Department of Minimally Invasive Digestive Surgery, Antoine-Beclere Hospital, Assistance Publique-Hôpitaux de Paris, 157 rue de la Porte de Trivaux, 92141, Clamart cedex, France.
Paris-Saclay University, 91405, Orsay, France.
J Robot Surg. 2021 Dec;15(6):891-898. doi: 10.1007/s11701-020-01181-5. Epub 2021 Jan 23.
Benefits of robotic surgery for Roux-en-Y gastric bypass (RYGB) are still debated. We aimed to compare conventional laparoscopic (L-RYGB) to robotic RYGB (R-RYGB) and evaluate safety, efficacy, advantages and drawbacks of each procedure. A prospective cohort study with a retrospective review approach was conducted to analyze results of L-RYGB and R-RYGB performed at a bariatric center of excellence. Patient demographics, perioperative data, weight loss, comorbidities evolution and cost were assessed. One hundred and sixty-one severely obese patients underwent R-RYGB and L-RYGB, respectively. Patient's characteristics were similar between groups. Intraoperative blood loss was similar (p = 0.91), with no requirement for blood transfusion. Median operative time was significantly reduced for R-RYGB (127 vs 160 min; p < 0.001). Seven patients (11.4%) in the L-RYGB group and 15 patients (15%) in the R-RYGB group had early postoperative complications (p = 0.63), with more anastomotic leaks and stenosis for R-RYGB during initial learning curve (p = NS). Mortality was null. Median length of hospital stay was similar (6 days; p = 0.20). Mean hospital cost was non-significantly increased for R-RYGB ($5730 vs. $4879; p = 0.34). Two years after surgery, median BMI and mean EWL% were similar for both groups (26.1 vs 26.5 kg/m and 89.9% vs 90.9% for L-RYGB and R-RYGB groups, respectively; p = 0.71 and 0.85, respectively), with no statistically significant difference in comorbidities between the two groups (p = 0.80). R-RYGB is feasible and safe within the reach of every laparoscopic surgeon. In our series, it was associated with shorter operative time and equivalent length of stay and weight loss outcomes compared to L-RYGB. Further well-designed randomized studies are necessary to draw safe conclusions.
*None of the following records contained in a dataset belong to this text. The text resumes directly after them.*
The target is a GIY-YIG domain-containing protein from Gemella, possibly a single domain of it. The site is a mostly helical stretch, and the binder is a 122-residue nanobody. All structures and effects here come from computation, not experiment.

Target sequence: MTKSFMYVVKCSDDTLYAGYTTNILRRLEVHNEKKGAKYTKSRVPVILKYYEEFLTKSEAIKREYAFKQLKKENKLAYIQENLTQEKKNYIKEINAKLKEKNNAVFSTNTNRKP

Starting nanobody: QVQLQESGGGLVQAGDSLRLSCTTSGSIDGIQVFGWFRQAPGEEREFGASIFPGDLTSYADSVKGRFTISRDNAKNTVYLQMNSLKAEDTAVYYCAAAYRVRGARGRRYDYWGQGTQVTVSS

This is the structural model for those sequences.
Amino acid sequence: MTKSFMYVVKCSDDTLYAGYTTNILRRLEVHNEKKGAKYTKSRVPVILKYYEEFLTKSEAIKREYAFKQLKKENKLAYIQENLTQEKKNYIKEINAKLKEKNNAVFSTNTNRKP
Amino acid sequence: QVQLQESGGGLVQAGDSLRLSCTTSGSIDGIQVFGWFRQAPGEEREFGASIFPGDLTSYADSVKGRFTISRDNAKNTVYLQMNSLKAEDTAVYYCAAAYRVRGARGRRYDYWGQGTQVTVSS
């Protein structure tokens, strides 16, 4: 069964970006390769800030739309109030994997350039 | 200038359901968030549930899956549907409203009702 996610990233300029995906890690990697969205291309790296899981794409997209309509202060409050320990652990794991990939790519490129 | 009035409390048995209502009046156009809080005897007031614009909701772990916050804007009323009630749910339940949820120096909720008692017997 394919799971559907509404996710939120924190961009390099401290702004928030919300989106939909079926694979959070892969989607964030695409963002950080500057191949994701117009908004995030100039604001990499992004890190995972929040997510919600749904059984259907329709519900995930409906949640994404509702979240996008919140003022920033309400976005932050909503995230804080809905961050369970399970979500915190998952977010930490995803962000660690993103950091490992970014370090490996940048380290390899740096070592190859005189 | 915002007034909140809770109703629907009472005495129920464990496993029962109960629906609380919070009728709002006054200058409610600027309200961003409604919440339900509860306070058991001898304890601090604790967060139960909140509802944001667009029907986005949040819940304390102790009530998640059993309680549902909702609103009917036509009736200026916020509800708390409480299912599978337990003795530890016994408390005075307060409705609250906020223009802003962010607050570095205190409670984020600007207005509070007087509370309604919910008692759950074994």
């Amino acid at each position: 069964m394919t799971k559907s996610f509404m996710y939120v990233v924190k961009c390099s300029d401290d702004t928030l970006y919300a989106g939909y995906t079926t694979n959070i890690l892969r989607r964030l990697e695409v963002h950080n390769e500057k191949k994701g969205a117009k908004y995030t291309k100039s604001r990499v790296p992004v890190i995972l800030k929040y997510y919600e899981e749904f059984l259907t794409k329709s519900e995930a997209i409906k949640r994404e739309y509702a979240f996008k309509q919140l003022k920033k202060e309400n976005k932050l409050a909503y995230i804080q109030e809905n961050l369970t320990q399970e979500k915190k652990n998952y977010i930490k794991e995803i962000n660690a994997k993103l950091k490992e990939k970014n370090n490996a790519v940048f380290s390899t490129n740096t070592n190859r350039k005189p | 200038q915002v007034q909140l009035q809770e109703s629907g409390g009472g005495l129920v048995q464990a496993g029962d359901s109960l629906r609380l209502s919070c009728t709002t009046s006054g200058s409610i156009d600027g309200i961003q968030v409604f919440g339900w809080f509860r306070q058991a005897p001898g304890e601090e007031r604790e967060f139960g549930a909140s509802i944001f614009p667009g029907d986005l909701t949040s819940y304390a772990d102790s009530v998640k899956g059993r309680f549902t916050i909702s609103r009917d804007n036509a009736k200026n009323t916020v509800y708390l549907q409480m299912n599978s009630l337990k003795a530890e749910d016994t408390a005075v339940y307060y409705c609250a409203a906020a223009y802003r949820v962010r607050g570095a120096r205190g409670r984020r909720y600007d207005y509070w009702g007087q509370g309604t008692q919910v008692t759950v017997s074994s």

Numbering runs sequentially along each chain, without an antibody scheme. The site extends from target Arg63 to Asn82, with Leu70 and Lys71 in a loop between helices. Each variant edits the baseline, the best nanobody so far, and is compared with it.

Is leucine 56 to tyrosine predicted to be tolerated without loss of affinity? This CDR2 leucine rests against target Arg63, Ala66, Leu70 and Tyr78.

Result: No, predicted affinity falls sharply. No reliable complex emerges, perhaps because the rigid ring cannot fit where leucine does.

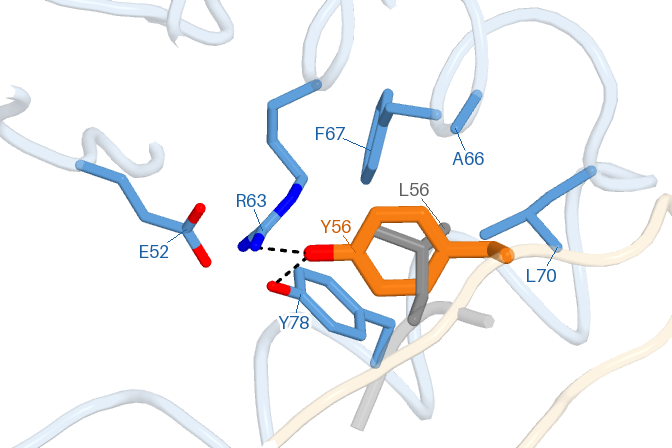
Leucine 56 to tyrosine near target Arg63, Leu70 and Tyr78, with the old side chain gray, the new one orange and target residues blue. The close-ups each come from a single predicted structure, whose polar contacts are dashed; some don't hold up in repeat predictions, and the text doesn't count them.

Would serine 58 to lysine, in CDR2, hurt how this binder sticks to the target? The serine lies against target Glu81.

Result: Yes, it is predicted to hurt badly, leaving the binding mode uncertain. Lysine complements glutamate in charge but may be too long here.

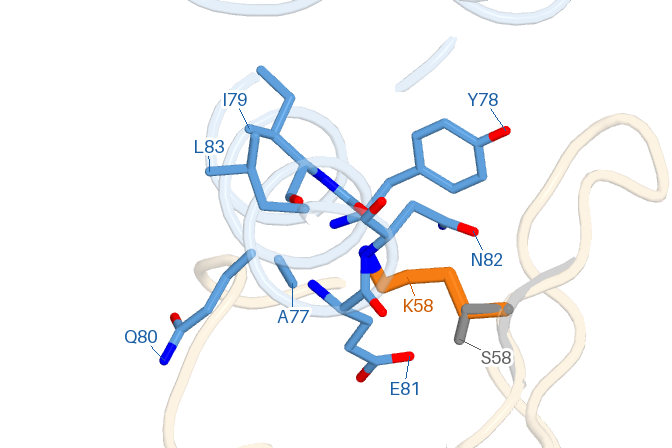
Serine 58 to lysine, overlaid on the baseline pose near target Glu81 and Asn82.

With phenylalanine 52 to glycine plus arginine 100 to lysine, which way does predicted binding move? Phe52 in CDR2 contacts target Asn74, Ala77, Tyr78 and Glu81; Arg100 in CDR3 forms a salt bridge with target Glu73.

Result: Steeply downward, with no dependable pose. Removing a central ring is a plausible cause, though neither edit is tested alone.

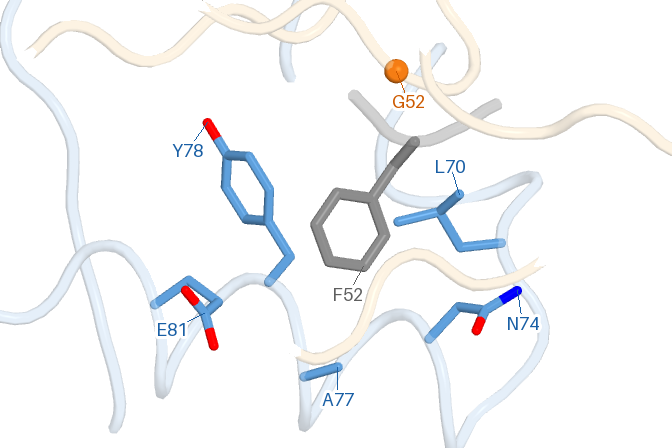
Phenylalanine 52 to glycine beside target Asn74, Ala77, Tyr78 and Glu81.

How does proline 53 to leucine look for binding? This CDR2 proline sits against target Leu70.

机器人辅助胃旁路手术(RYGB)的益处仍存在争议。我们旨在比较传统腹腔镜(L-RYGB)和机器人 RYGB(R-RYGB),并评估每种手术的安全性、疗效、优点和缺点。一项前瞻性队列研究采用回顾性研究方法,分析了在一家减重卓越中心进行的 L-RYGB 和 R-RYGB 的结果。评估了患者人口统计学、围手术期数据、减重、合并症演变和成本。161 名严重肥胖患者分别接受了 R-RYGB 和 L-RYGB。两组患者的特征相似。术中出血量相似(p=0.91),无需输血。R-RYGB 的中位手术时间明显缩短(127 分钟 vs. 160 分钟;p<0.001)。L-RYGB 组有 7 名(11.4%)患者和 R-RYGB 组有 15 名(15%)患者发生早期术后并发症(p=0.63),在初始学习曲线期间 R-RYGB 有更多的吻合口漏和狭窄(p=NS)。无死亡病例。中位住院时间相似(6 天;p=0.20)。R-RYGB 的平均住院费用略有增加(5730 美元 vs. 4879 美元;p=0.34)。手术后 2 年,两组的 BMI 中位数和 EWL%平均值相似(26.1 公斤/米和 26.5 公斤/米和 89.9%和 90.9%分别为 L-RYGB 和 R-RYGB 组;p=0.71 和 0.85),两组之间的合并症无统计学差异(p=0.80)。R-RYGB 对每位腹腔镜外科医生来说都是可行和安全的。在我们的系列中,与 L-RYGB 相比,它具有更短的手术时间、相似的住院时间和减重效果。需要进一步进行设计良好的随机研究,以得出安全结论。